Il n’existe pas de méthode absolue, mais on peut observer le volume au moment de la cassure, la capacité du prix à rester au-dessus/en-dessous d’un niveau clé après la cassure, la qualité du pullback, la profondeur de carnet, et si une timeframe supérieure confirme la même direction. Une cassure sur une seule bougie est généralement insuffisante comme signal de haute qualité.
Pas totalement, mais il faut être beaucoup plus prudent. Le prix des actifs peu liquides est plus facilement influencé par de gros ordres, des variations de market making ou des émotions de court terme, ce qui augmente le slippage et les faux signaux. S’ils sont tradés, il faut réduire la taille de la position, renforcer les critères de confirmation et prévoir dès le départ un éventuel échec d’exécution au prix attendu.
Du point de vue de la gestion du risque, tout trade basé sur une figure devrait définir à l’avance des conditions d’échec.
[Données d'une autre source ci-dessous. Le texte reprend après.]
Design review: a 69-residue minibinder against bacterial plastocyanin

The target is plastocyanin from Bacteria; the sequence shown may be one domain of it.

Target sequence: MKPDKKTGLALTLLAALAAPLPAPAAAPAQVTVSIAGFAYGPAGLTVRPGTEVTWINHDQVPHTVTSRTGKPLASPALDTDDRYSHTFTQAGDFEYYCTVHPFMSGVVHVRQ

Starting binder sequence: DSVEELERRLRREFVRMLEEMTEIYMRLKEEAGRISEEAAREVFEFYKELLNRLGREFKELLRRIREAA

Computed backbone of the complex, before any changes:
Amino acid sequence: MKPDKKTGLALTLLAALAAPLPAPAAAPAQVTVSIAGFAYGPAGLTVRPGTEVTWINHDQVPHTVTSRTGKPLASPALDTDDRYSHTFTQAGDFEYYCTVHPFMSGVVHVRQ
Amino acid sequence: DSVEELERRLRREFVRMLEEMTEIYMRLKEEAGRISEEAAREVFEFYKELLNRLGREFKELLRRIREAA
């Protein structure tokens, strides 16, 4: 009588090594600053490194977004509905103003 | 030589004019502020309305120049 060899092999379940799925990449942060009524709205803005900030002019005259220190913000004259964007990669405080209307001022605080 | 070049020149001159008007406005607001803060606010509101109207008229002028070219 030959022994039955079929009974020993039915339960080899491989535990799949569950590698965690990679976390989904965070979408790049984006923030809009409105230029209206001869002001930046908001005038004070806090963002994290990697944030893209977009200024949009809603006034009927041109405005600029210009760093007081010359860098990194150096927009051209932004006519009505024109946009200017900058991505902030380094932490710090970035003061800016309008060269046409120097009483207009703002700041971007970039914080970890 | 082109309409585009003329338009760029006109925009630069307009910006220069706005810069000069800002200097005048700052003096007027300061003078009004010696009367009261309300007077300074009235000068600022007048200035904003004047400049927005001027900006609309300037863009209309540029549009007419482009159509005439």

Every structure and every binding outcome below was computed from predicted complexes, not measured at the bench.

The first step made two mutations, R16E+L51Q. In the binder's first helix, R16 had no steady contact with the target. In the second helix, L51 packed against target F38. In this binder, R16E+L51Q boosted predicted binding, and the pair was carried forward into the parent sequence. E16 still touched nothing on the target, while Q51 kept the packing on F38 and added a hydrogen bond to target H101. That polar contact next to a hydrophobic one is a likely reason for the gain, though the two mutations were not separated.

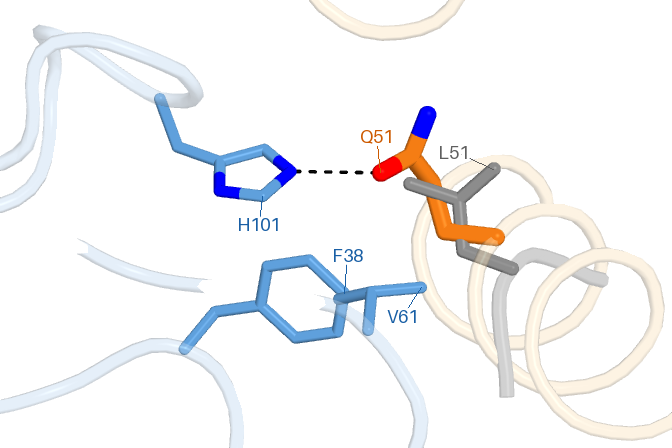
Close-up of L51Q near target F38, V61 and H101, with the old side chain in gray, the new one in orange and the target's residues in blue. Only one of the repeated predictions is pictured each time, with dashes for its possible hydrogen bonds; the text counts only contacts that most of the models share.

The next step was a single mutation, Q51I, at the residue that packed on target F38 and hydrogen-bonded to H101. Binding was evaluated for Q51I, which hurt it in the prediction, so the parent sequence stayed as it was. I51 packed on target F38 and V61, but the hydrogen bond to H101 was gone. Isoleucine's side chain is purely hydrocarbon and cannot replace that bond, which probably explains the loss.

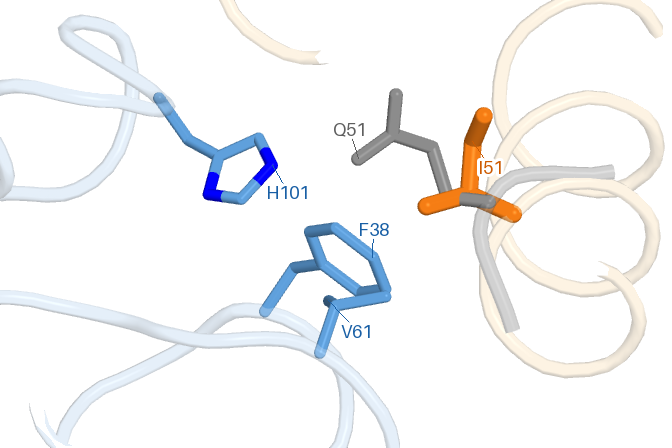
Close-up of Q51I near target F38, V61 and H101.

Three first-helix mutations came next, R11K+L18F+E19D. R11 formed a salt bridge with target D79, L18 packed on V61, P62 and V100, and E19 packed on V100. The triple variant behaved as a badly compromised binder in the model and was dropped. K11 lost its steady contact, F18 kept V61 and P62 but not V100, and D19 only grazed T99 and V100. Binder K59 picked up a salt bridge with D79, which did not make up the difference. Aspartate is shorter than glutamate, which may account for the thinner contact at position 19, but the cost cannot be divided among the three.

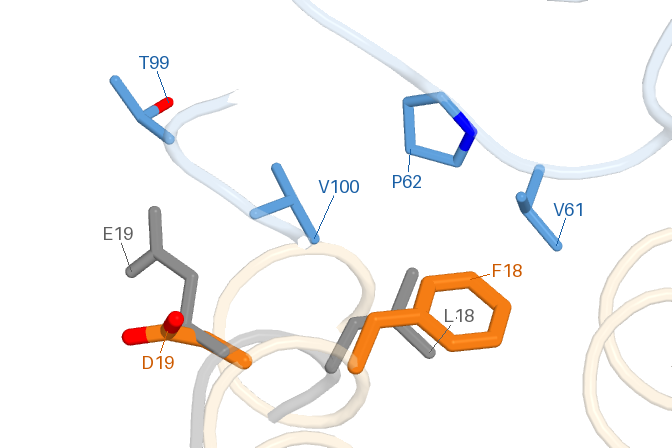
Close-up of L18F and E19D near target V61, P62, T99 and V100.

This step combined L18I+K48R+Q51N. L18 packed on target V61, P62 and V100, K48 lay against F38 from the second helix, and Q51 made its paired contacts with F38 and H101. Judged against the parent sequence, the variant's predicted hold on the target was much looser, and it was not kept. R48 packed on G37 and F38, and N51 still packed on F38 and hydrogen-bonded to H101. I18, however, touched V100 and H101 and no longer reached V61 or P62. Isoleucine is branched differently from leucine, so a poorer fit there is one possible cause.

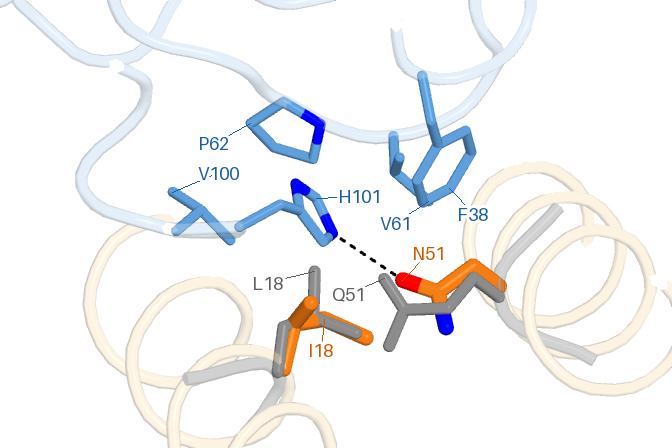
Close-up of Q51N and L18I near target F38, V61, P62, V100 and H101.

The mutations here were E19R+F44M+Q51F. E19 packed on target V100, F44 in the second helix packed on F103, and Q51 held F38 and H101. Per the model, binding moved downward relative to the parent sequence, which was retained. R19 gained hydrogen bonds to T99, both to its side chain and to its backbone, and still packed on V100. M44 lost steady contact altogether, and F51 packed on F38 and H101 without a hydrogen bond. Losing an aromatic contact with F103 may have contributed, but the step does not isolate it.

Le stop-loss peut être un stop prix, un stop temps ou un stop conditionnel. Sans règle de sortie, le trading de figures devient facilement une position passive, surtout en trading à levier où le risque est amplifié.
Il faut d’abord clarifier son propre horizon de trade. Le court terme peut servir à trouver l’entrée, mais il faut conserver la référence de la direction et des zones clés de la higher timeframe. Si le daily est dans une tendance baissière nette alors qu’un signal haussier apparaît en M5, il faut le traiter plutôt comme un rebond court terme, pas comme confirmation de retournement de tendance.